Cependant, le lancement du processus à Abou Thor et dans les fouilles des palais omeyyades/site archéologique d’Ophel est un développement dramatique, augmentant sérieusement le risque d’appropriation par l’État de propriétés palestiniennes et menaçant de déstabiliser davantage la situation à Jérusalem et dans la région.
A-Thori (Abu Thor en arabe)
Les blocs désignés pour l’enregistrement de titres à Abu Thor s’étendent sur près de 240 dunams (24 ha), couvrant une grande partie du quartier palestinien, une zone densément peuplée où vivent des centaines de familles palestiniennes. La gravité de ces processus dans cette zone est également accentuée par son emplacement stratégique ; Abu Thor relie la vallée d’Hinnom et la forêt de la paix – deux zones où l’activité de colonisation touristique s’intensifie sous l’impulsion de l’organisation de colons Elad. Comme dans d’autres quartiers palestiniens de Jérusalem-Est où la colonisation par titre est encouragée, les habitants d’Abu Thor risquent de se heurter à des obstacles intégrés au processus, qui pourraient entraîner la perte de leurs propriétés. On craint fortement que l’État n’agisse pour appliquer la loi sur la propriété des absents sur les terres faisant l’objet de ces procédures, ce qui pourrait conduire à l’enregistrement d’une grande partie des terres au nom de l’État. Pourtant, les résidents qui choisiraient de ne pas participer au processus par crainte de l’application de cette loi risquent également de perdre leurs droits de propriété puisque, selon l’ordonnance sur le règlement des terres, tout bien non réclamé devient automatiquement propriété de l’État.
La localisation et l’obtention des documents nécessaires pour prouver les droits fonciers constituent un autre obstacle, compte tenu des années qui se sont écoulées et des multiples changements de régimes gouvernementaux qui ont contrôlé la zone concernée. Les autorités israéliennes sont bien conscientes de ces difficultés, mais n’ont pris aucune mesure pour y remédier. En conséquence, de nombreux résidents d’Abu Thor sont maintenant confrontés à un piège impossible qui pourrait conduire à la perte de leurs maisons et provoquer de nouveaux déplacements de Palestiniens de Jérusalem.

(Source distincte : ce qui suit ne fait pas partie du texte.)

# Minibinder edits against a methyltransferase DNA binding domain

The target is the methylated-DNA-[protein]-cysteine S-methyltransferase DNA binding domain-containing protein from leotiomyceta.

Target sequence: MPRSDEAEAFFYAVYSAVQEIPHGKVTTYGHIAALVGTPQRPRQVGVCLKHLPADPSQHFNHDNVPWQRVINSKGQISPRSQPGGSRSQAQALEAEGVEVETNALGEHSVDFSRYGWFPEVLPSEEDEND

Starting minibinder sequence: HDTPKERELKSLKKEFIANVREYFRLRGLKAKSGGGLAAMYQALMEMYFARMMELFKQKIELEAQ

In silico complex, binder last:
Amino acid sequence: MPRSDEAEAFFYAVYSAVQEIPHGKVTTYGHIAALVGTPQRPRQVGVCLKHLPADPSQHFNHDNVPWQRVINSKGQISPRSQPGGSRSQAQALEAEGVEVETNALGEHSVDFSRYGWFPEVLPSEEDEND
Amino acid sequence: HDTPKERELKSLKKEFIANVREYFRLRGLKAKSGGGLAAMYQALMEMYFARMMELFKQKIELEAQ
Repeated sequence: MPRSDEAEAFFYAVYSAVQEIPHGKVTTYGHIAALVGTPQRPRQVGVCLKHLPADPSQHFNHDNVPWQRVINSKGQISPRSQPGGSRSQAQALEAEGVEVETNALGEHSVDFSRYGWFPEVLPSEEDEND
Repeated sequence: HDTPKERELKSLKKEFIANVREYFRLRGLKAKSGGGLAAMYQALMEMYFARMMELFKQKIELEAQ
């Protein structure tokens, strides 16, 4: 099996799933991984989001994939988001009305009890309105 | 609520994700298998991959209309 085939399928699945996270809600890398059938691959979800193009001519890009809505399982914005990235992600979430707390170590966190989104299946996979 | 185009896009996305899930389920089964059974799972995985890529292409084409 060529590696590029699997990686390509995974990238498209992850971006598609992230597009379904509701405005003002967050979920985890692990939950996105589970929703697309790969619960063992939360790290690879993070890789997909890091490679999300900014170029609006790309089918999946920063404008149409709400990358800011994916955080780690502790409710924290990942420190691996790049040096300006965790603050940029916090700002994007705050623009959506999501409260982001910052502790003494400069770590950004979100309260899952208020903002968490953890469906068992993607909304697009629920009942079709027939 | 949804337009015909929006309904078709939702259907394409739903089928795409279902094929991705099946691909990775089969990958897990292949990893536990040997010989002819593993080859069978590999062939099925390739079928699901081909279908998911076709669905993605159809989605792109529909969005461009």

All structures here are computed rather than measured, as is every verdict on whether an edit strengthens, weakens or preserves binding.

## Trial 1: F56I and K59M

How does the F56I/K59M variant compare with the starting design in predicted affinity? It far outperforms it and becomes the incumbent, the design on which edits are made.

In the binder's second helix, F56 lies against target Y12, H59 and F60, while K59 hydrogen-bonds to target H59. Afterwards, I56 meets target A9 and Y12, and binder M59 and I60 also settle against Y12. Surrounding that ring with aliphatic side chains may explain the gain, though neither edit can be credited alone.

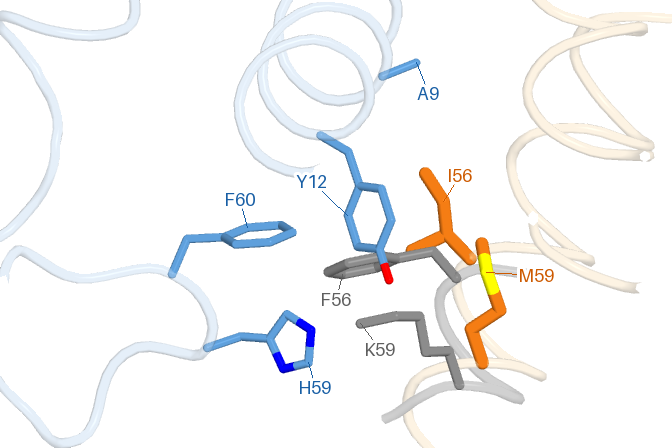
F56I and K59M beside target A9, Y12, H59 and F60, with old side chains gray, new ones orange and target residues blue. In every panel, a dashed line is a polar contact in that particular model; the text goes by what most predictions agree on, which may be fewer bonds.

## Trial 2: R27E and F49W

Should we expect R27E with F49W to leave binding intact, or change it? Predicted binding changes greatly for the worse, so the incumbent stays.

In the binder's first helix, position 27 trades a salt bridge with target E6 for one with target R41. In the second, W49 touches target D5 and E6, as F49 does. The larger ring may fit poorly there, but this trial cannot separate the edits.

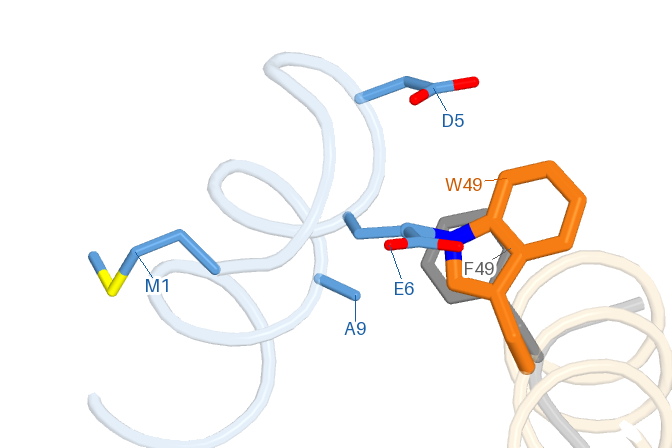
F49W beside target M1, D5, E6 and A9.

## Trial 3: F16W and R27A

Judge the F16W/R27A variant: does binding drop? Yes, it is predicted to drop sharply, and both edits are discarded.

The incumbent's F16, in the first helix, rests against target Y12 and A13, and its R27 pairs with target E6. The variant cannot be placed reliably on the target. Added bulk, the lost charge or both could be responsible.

Fouilles des palais omeyyades/site archéologique d’Aphel
Parallèlement à cela, le processus de liquidation des titres de propriété est encouragé dans un endroit extrêmement sensible comprenant près de 20 dunams (2 ha) de terre situés juste en dessous d’Al Aqsa et adjacents à ses fondations externes sud, connus sous le nom de « fouilles des palais des Omeyyades » ou « site archéologique d’Ophel ». Le bloc en question est situé dans la partie orientale du parc archéologique entre le Haram al-Sharif/Mont du Temple et Silwan, où les fouilles ont révélé des vestiges architecturaux et des découvertes datant des périodes du Premier et du Second Temple, ainsi que des périodes byzantine et musulmane ancienne. Selon certaines spéculations, le gouvernement israélien pourrait tenter d’enregistrer cette zone comme terre d’État, ce qui aurait de graves conséquences.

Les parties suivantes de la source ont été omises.